Threatened with so serious a danger, it is not surprising that the powers of Europe were in the utmost alarm, and erelong took steps to endeavour to avert it. Such, however, was the terror inspired by the name of Louis XIV., and the magnitude of the addition made by this bequest to his power, that the new monarch, in the first instance, ascended the throne of Spain and the Indies without any opposition. The Spanish Netherlands, so important both from their intrinsic riches, their situation as the certain theatre of war, and the numerous fortified towns with which they were studded, had been early secured for the young Bourbon prince by the Elector of Bavaria, who was at that time the governor of those valuable possessions. Sardinia, Naples, Sicily, the Milanese, and the other Spanish possessions in Italy, speedily followed the example. The distant colonies of the crown of Castile, in America and the Indies, sent in their adhesion. The young Prince of Anjou made his formal entry into Spain in the beginning of 1701, and was crowned at Madrid under the title of Philip V. The principal continental powers, with the exception of the Emperor, acknowledged his title to the throne. The Dutch were in despair: they beheld the power of Louis XIV. brought to their very gates. Flanders, instead of being the barrier of Europe against France, had become the outwork of France against Europe. The flag of Louis XIV. floated on Antwerp, Brussels, and Ghent. Italy, France, Spain, and Flanders, were united in one close league, and in fact formed but one dominion. It was the empire of Charlemagne over again, directed with equal ability, founded on greater power, and backed by the boundless treasures of the Indies. Spain had threatened the liberties of Europe in the end of the sixteenth century: France had all but proved fatal to them in the close of the seventeenth. What hope was there of being able to make head against them both, united under such a head as Louis XIV.?

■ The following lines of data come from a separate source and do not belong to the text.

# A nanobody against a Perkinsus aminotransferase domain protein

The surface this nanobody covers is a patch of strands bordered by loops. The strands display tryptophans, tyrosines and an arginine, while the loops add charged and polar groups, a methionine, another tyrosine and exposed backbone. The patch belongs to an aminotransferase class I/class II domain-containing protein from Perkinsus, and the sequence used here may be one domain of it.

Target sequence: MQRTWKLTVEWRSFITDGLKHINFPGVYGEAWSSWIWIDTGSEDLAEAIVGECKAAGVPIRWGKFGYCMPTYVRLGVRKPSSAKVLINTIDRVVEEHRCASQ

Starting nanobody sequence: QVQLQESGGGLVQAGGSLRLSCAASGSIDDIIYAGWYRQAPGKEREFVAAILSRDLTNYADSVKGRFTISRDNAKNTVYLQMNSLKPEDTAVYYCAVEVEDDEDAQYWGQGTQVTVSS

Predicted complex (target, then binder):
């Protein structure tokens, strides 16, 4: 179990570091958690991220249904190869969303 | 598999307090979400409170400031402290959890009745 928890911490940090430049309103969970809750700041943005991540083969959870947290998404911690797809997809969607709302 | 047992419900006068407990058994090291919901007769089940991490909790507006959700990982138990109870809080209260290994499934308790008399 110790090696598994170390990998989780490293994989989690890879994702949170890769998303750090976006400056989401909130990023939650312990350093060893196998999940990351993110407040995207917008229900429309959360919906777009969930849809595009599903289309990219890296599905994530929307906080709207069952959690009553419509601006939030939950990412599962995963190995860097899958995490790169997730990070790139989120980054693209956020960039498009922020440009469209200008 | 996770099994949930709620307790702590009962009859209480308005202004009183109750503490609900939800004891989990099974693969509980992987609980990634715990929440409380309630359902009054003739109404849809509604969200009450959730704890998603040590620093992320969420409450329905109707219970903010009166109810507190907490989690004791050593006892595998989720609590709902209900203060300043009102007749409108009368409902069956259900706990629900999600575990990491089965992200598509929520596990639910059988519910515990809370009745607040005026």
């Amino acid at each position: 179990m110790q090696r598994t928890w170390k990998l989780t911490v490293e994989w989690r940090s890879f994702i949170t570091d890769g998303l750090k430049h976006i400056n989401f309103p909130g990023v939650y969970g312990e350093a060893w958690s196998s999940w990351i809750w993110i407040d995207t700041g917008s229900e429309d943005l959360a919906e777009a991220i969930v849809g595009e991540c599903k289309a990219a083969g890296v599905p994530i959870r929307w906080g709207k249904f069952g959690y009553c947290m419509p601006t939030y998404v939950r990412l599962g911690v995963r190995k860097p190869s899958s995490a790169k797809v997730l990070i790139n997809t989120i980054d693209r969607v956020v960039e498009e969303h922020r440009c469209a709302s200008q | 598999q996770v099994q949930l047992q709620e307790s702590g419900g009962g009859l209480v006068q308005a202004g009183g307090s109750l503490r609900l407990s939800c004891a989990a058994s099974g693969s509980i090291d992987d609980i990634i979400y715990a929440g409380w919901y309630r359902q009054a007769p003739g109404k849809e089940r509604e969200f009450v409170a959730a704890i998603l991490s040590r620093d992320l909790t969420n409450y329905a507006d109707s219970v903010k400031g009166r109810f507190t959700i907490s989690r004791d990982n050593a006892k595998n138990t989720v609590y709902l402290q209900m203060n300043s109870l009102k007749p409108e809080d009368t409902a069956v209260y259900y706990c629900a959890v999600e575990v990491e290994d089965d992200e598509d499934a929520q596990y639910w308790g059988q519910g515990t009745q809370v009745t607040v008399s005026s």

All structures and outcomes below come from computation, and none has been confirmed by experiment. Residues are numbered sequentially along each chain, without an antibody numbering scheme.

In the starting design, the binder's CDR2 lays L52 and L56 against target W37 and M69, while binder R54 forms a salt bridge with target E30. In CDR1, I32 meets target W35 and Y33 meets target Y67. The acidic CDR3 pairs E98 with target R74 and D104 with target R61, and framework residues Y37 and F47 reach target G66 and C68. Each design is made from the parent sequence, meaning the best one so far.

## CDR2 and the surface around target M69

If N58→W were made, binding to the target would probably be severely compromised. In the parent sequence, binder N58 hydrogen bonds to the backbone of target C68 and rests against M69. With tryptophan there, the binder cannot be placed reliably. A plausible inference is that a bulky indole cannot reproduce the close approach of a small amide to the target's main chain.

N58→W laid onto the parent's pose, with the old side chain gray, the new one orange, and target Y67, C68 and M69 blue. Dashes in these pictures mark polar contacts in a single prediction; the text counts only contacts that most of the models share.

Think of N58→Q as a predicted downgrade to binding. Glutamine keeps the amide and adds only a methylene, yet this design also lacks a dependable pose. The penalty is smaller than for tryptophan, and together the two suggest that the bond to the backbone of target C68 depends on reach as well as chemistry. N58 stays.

Great as these dangers were, however, they had no effect in daunting the heroic spirit of William III. In concert with the Emperor, and the United Provinces, who were too nearly threatened to be backward in falling into his views, he laboured for the formation of a great confederacy, which might prevent the union of the crowns of France and Castile in one family, and prevent, before it was too late, the consolidation of a power which threatened to be so formidable to the liberties of Europe. The death of that intrepid monarch in March 1702, which, had it taken place earlier, might have prevented the formation of the confederacy, as it was, proved no impediment, but rather the reverse. His measures had been so well taken, his resolute spirit had laboured with such effect, that the alliance, offensive and defensive, between the Emperor, England, and Holland, had been already signed. The accession of the Princess Anne, without weakening its bonds, added another power, of no mean importance, to its ranks. Her husband, Prince George of Denmark, brought the forces of that kingdom to aid the common cause. Prussia soon after followed the example. On the other hand, Bavaria, closely connected with the French and Spanish monarchies, both by jealousy of Austria, and the government of the Netherlands, which its Elector held, adhered to France. Thus the forces of Europe were mutually arrayed and divided, much as they afterwards were in the coalition against Napoleon in 1813. It might already be foreseen, that Flanders, the Bavarian plains, Spain, and Lombardy, would, as in the great contest which followed a century after, be the theatre of war. But the forces of France and Spain possessed this advantage, unknown in former wars, but immense in a military point of view, that they were in possession of the whole of the Netherlands, the numerous fortresses of which were alike valuable as a basis of offensive operations, and as affording asylums all but impregnable in cases of disaster. The Allied generals, whether they commenced their operations in Flanders or on the side of Germany, had to begin on the Rhine, and cut their way through the long barrier of fortresses with which the genius of Vauban and Cohorn had encircled the frontiers of the monarchy.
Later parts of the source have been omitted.